Set down the final stretch of the data, from the line that holds "## Step 1: K33F, L104V" through the last line, both included, with pictures left out.
-- Data excerpts follows --
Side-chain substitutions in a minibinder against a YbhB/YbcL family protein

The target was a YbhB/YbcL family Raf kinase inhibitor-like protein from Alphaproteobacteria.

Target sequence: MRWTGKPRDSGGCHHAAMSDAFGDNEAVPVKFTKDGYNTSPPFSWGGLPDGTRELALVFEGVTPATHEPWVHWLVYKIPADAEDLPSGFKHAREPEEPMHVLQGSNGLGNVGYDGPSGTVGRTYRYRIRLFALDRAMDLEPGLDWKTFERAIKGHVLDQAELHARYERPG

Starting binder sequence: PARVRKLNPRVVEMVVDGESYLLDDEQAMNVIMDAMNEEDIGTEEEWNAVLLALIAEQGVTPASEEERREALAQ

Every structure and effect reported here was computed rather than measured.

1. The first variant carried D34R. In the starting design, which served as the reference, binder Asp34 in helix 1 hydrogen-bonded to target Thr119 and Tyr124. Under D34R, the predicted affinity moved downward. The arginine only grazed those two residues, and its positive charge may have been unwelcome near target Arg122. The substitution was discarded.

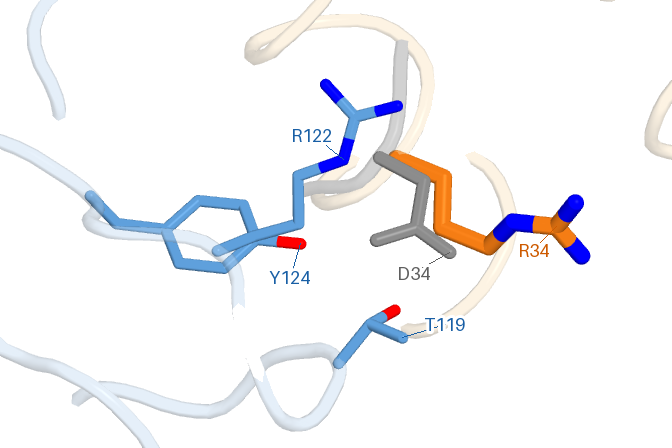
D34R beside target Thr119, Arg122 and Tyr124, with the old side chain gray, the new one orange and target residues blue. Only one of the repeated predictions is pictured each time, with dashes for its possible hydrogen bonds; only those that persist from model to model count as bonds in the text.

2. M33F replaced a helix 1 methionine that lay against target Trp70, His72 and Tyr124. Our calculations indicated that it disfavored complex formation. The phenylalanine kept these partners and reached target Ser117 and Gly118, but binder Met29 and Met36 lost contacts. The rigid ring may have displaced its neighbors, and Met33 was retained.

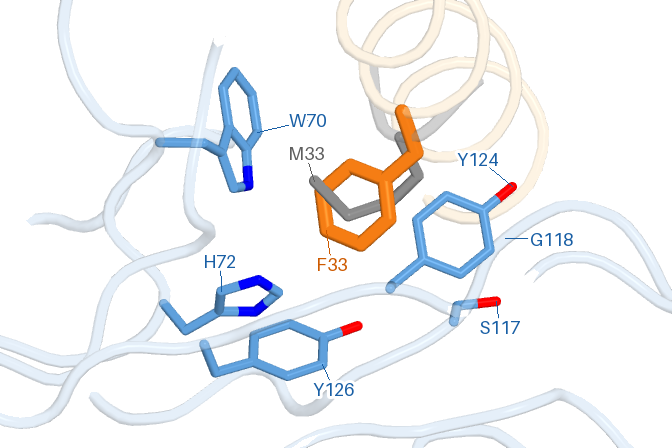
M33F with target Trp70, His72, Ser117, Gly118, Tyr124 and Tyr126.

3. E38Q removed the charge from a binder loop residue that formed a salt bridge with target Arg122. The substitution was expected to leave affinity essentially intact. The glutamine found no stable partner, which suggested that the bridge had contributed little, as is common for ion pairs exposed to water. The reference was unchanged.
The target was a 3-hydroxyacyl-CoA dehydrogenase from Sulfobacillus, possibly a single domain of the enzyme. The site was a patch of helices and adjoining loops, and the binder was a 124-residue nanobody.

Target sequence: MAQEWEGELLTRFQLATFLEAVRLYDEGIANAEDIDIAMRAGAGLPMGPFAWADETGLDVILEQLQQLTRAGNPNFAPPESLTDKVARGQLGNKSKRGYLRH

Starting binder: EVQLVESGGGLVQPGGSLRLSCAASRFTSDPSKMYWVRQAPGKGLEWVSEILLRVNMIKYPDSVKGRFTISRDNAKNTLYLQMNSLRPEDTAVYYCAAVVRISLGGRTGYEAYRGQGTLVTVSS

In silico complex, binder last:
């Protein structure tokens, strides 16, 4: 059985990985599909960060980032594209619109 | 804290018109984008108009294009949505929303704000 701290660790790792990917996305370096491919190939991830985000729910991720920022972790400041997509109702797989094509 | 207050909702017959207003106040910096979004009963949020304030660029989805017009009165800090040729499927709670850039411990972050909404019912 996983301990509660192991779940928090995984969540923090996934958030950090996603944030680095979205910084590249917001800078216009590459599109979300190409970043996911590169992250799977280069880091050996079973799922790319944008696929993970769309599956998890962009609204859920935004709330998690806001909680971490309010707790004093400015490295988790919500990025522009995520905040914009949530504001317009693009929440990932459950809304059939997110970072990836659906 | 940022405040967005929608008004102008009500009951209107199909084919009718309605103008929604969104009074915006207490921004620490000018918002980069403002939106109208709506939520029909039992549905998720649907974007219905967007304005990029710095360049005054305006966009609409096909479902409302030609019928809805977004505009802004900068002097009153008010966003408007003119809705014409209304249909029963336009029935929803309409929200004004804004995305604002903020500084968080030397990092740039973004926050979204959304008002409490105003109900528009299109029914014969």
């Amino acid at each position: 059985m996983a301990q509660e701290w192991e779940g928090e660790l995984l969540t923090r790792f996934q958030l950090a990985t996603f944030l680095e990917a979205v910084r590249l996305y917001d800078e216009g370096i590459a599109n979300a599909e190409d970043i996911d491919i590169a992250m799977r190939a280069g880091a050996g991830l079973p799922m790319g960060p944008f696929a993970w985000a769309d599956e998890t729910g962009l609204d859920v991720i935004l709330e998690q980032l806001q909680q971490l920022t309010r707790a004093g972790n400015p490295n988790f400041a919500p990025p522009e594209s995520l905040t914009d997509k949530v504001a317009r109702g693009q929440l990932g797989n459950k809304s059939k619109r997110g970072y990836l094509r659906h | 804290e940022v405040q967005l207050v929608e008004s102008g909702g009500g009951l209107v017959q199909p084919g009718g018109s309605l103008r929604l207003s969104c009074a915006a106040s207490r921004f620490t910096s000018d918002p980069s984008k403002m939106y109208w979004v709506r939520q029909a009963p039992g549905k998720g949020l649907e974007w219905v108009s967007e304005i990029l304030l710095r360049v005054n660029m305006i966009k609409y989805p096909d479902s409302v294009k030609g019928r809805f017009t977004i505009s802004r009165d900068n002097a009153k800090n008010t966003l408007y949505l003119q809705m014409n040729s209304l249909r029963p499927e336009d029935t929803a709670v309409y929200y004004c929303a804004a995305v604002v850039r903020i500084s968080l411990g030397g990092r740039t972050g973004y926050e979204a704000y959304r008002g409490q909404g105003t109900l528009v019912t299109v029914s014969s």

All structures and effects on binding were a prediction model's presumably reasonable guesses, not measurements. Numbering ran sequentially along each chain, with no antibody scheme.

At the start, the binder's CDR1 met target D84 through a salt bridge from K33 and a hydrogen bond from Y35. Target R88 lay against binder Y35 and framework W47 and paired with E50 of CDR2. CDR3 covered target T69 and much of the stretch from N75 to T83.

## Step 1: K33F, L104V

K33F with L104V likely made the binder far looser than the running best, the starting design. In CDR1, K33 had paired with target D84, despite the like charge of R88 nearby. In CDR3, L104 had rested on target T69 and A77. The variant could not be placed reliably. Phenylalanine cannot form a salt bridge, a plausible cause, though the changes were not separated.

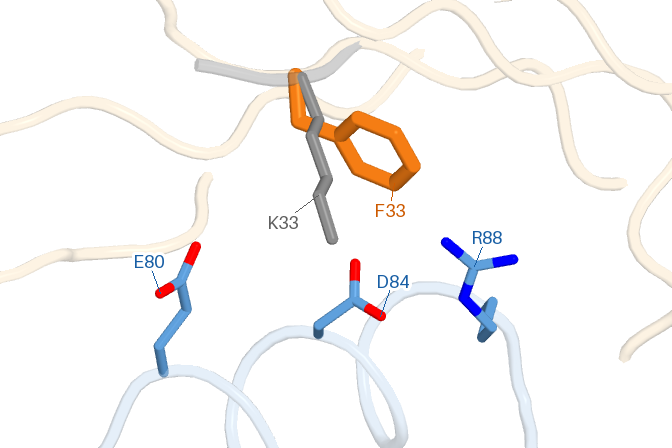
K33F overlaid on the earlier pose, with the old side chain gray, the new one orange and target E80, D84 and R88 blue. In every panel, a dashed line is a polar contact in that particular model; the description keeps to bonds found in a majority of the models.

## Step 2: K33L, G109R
-- Data excerpts concluded --
§ Written solution:
## Step 1: K33F, L104V

K33F with L104V likely made the binder far looser than the running best, the starting design. In CDR1, K33 had paired with target D84, despite the like charge of R88 nearby. In CDR3, L104 had rested on target T69 and A77. The variant could not be placed reliably. Phenylalanine cannot form a salt bridge, a plausible cause, though the changes were not separated.

K33F overlaid on the earlier pose, with the old side chain gray, the new one orange and target E80, D84 and R88 blue. In every panel, a dashed line is a polar contact in that particular model; the description keeps to bonds found in a majority of the models.

## Step 2: K33L, G109R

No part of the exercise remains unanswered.